_Task statement_
Take every record and write it out again exactly, with no images included.

(Items listed in a dataset)

[Start of section]

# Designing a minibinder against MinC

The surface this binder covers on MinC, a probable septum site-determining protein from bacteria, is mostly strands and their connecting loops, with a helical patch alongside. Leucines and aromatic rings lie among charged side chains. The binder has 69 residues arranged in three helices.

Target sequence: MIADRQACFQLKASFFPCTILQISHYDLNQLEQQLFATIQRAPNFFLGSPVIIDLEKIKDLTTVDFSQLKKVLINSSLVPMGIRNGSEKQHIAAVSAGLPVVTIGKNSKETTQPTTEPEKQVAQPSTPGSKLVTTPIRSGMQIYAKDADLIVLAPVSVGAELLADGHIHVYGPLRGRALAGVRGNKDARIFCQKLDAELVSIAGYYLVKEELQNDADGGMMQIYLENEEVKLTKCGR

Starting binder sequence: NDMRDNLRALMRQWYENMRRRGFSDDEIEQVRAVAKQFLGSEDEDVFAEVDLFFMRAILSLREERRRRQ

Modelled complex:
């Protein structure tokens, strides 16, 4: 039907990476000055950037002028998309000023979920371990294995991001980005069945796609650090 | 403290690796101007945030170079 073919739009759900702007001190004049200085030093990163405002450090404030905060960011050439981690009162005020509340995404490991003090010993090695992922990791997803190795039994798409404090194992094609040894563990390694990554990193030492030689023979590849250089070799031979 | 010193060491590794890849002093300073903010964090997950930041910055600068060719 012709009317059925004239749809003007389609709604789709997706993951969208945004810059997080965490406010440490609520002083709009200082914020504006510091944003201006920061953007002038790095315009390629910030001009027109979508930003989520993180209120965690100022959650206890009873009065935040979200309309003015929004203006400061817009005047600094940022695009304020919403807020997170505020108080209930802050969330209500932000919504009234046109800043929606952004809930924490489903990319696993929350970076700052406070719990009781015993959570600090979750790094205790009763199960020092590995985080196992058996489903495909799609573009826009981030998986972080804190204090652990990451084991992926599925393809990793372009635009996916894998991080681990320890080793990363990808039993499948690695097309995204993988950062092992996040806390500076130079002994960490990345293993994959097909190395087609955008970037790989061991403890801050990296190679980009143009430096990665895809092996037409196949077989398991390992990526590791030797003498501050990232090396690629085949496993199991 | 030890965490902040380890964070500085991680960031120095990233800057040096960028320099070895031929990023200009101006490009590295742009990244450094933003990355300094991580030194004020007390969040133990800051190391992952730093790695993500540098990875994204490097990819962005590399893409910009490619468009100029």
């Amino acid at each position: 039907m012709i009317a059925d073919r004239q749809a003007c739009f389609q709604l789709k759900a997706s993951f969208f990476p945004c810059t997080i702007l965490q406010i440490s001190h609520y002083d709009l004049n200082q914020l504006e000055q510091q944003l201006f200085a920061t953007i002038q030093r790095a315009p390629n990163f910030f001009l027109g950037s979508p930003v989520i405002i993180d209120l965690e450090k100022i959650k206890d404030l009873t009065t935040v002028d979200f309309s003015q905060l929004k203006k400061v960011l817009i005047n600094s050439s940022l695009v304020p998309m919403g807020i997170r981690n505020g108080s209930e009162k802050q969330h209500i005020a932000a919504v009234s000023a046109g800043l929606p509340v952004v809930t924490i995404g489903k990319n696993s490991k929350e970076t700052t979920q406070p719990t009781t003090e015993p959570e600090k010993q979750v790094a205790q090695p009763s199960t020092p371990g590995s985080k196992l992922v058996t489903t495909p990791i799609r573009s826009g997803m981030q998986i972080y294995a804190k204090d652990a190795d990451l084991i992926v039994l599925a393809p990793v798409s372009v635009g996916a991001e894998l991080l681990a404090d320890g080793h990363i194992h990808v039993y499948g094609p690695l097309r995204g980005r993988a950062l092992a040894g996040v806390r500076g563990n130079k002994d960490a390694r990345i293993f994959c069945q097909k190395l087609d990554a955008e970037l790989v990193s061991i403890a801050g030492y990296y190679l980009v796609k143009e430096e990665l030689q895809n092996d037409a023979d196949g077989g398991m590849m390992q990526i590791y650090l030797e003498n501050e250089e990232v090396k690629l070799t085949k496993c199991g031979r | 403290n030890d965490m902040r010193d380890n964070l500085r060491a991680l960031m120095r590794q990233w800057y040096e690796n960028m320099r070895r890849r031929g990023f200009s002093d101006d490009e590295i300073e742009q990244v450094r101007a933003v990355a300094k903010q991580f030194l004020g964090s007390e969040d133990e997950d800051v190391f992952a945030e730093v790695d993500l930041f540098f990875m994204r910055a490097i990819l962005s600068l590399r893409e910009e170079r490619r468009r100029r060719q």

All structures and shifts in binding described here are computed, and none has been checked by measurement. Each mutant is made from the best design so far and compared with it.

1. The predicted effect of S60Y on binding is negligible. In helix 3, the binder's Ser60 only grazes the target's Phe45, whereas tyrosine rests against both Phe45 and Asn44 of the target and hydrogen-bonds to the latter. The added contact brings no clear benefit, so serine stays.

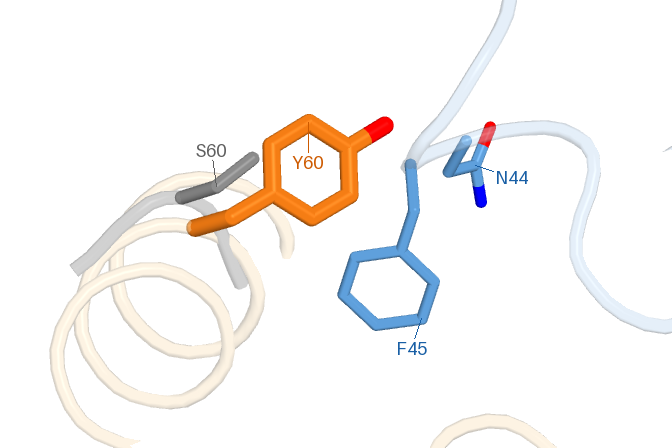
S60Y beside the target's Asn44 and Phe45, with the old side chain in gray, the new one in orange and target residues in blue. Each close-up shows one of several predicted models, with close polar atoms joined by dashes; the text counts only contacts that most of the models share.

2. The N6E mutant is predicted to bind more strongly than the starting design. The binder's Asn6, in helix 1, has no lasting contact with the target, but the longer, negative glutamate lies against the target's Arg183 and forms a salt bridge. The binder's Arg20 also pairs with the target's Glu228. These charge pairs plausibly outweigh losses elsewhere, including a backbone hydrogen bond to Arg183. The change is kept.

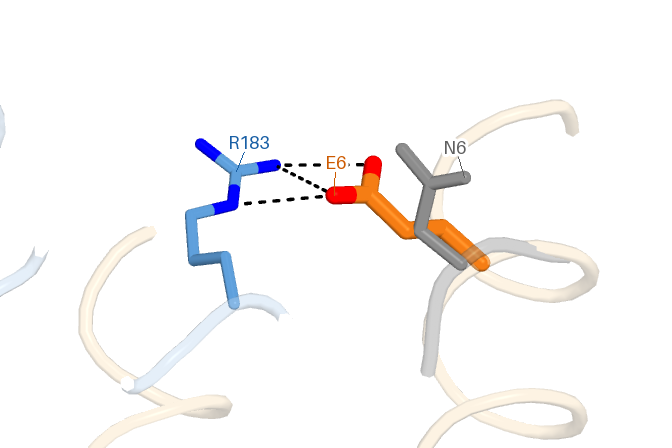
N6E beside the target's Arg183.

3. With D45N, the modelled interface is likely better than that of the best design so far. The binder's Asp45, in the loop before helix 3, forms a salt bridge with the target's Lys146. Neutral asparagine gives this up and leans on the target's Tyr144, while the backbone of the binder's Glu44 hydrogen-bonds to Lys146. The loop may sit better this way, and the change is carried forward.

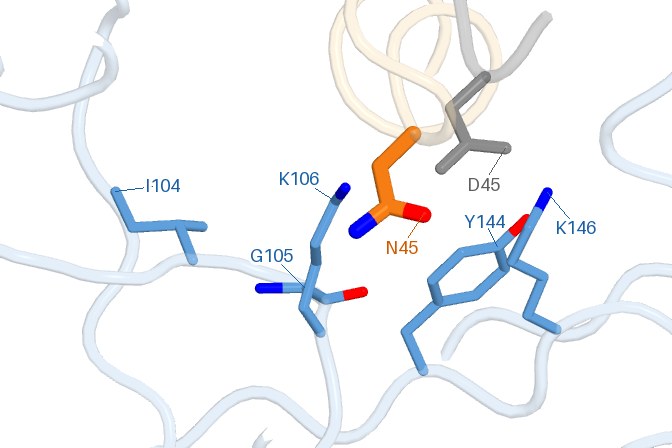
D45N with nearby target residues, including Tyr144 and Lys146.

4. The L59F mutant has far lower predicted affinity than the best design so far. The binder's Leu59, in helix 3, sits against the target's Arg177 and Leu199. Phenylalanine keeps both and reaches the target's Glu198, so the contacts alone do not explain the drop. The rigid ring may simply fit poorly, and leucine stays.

[End of section]

_Solution for this task_
# Designing a minibinder against MinC

The surface this binder covers on MinC, a probable septum site-determining protein from bacteria, is mostly strands and their connecting loops, with a helical patch alongside. Leucines and aromatic rings lie among charged side chains. The binder has 69 residues arranged in three helices.

Target sequence: MIADRQACFQLKASFFPCTILQISHYDLNQLEQQLFATIQRAPNFFLGSPVIIDLEKIKDLTTVDFSQLKKVLINSSLVPMGIRNGSEKQHIAAVSAGLPVVTIGKNSKETTQPTTEPEKQVAQPSTPGSKLVTTPIRSGMQIYAKDADLIVLAPVSVGAELLADGHIHVYGPLRGRALAGVRGNKDARIFCQKLDAELVSIAGYYLVKEELQNDADGGMMQIYLENEEVKLTKCGR

Starting binder sequence: NDMRDNLRALMRQWYENMRRRGFSDDEIEQVRAVAKQFLGSEDEDVFAEVDLFFMRAILSLREERRRRQ

Modelled complex:
């Protein structure tokens, strides 16, 4: 039907990476000055950037002028998309000023979920371990294995991001980005069945796609650090 | 403290690796101007945030170079 073919739009759900702007001190004049200085030093990163405002450090404030905060960011050439981690009162005020509340995404490991003090010993090695992922990791997803190795039994798409404090194992094609040894563990390694990554990193030492030689023979590849250089070799031979 | 010193060491590794890849002093300073903010964090997950930041910055600068060719 012709009317059925004239749809003007389609709604789709997706993951969208945004810059997080965490406010440490609520002083709009200082914020504006510091944003201006920061953007002038790095315009390629910030001009027109979508930003989520993180209120965690100022959650206890009873009065935040979200309309003015929004203006400061817009005047600094940022695009304020919403807020997170505020108080209930802050969330209500932000919504009234046109800043929606952004809930924490489903990319696993929350970076700052406070719990009781015993959570600090979750790094205790009763199960020092590995985080196992058996489903495909799609573009826009981030998986972080804190204090652990990451084991992926599925393809990793372009635009996916894998991080681990320890080793990363990808039993499948690695097309995204993988950062092992996040806390500076130079002994960490990345293993994959097909190395087609955008970037790989061991403890801050990296190679980009143009430096990665895809092996037409196949077989398991390992990526590791030797003498501050990232090396690629085949496993199991 | 030890965490902040380890964070500085991680960031120095990233800057040096960028320099070895031929990023200009101006490009590295742009990244450094933003990355300094991580030194004020007390969040133990800051190391992952730093790695993500540098990875994204490097990819962005590399893409910009490619468009100029």
């Amino acid at each position: 039907m012709i009317a059925d073919r004239q749809a003007c739009f389609q709604l789709k759900a997706s993951f969208f990476p945004c810059t997080i702007l965490q406010i440490s001190h609520y002083d709009l004049n200082q914020l504006e000055q510091q944003l201006f200085a920061t953007i002038q030093r790095a315009p390629n990163f910030f001009l027109g950037s979508p930003v989520i405002i993180d209120l965690e450090k100022i959650k206890d404030l009873t009065t935040v002028d979200f309309s003015q905060l929004k203006k400061v960011l817009i005047n600094s050439s940022l695009v304020p998309m919403g807020i997170r981690n505020g108080s209930e009162k802050q969330h209500i005020a932000a919504v009234s000023a046109g800043l929606p509340v952004v809930t924490i995404g489903k990319n696993s490991k929350e970076t700052t979920q406070p719990t009781t003090e015993p959570e600090k010993q979750v790094a205790q090695p009763s199960t020092p371990g590995s985080k196992l992922v058996t489903t495909p990791i799609r573009s826009g997803m981030q998986i972080y294995a804190k204090d652990a190795d990451l084991i992926v039994l599925a393809p990793v798409s372009v635009g996916a991001e894998l991080l681990a404090d320890g080793h990363i194992h990808v039993y499948g094609p690695l097309r995204g980005r993988a950062l092992a040894g996040v806390r500076g563990n130079k002994d960490a390694r990345i293993f994959c069945q097909k190395l087609d990554a955008e970037l790989v990193s061991i403890a801050g030492y990296y190679l980009v796609k143009e430096e990665l030689q895809n092996d037409a023979d196949g077989g398991m590849m390992q990526i590791y650090l030797e003498n501050e250089e990232v090396k690629l070799t085949k496993c199991g031979r | 403290n030890d965490m902040r010193d380890n964070l500085r060491a991680l960031m120095r590794q990233w800057y040096e690796n960028m320099r070895r890849r031929g990023f200009s002093d101006d490009e590295i300073e742009q990244v450094r101007a933003v990355a300094k903010q991580f030194l004020g964090s007390e969040d133990e997950d800051v190391f992952a945030e730093v790695d993500l930041f540098f990875m994204r910055a490097i990819l962005s600068l590399r893409e910009e170079r490619r468009r100029r060719q």

All structures and shifts in binding described here are computed, and none has been checked by measurement. Each mutant is made from the best design so far and compared with it.

1. The predicted effect of S60Y on binding is negligible. In helix 3, the binder's Ser60 only grazes the target's Phe45, whereas tyrosine rests against both Phe45 and Asn44 of the target and hydrogen-bonds to the latter. The added contact brings no clear benefit, so serine stays.

S60Y beside the target's Asn44 and Phe45, with the old side chain in gray, the new one in orange and target residues in blue. Each close-up shows one of several predicted models, with close polar atoms joined by dashes; the text counts only contacts that most of the models share.

2. The N6E mutant is predicted to bind more strongly than the starting design. The binder's Asn6, in helix 1, has no lasting contact with the target, but the longer, negative glutamate lies against the target's Arg183 and forms a salt bridge. The binder's Arg20 also pairs with the target's Glu228. These charge pairs plausibly outweigh losses elsewhere, including a backbone hydrogen bond to Arg183. The change is kept.

N6E beside the target's Arg183.

3. With D45N, the modelled interface is likely better than that of the best design so far. The binder's Asp45, in the loop before helix 3, forms a salt bridge with the target's Lys146. Neutral asparagine gives this up and leans on the target's Tyr144, while the backbone of the binder's Glu44 hydrogen-bonds to Lys146. The loop may sit better this way, and the change is carried forward.

D45N with nearby target residues, including Tyr144 and Lys146.

4. The L59F mutant has far lower predicted affinity than the best design so far. The binder's Leu59, in helix 3, sits against the target's Arg177 and Leu199. Phenylalanine keeps both and reaches the target's Glu198, so the contacts alone do not explain the drop. The rigid ring may simply fit poorly, and leucine stays.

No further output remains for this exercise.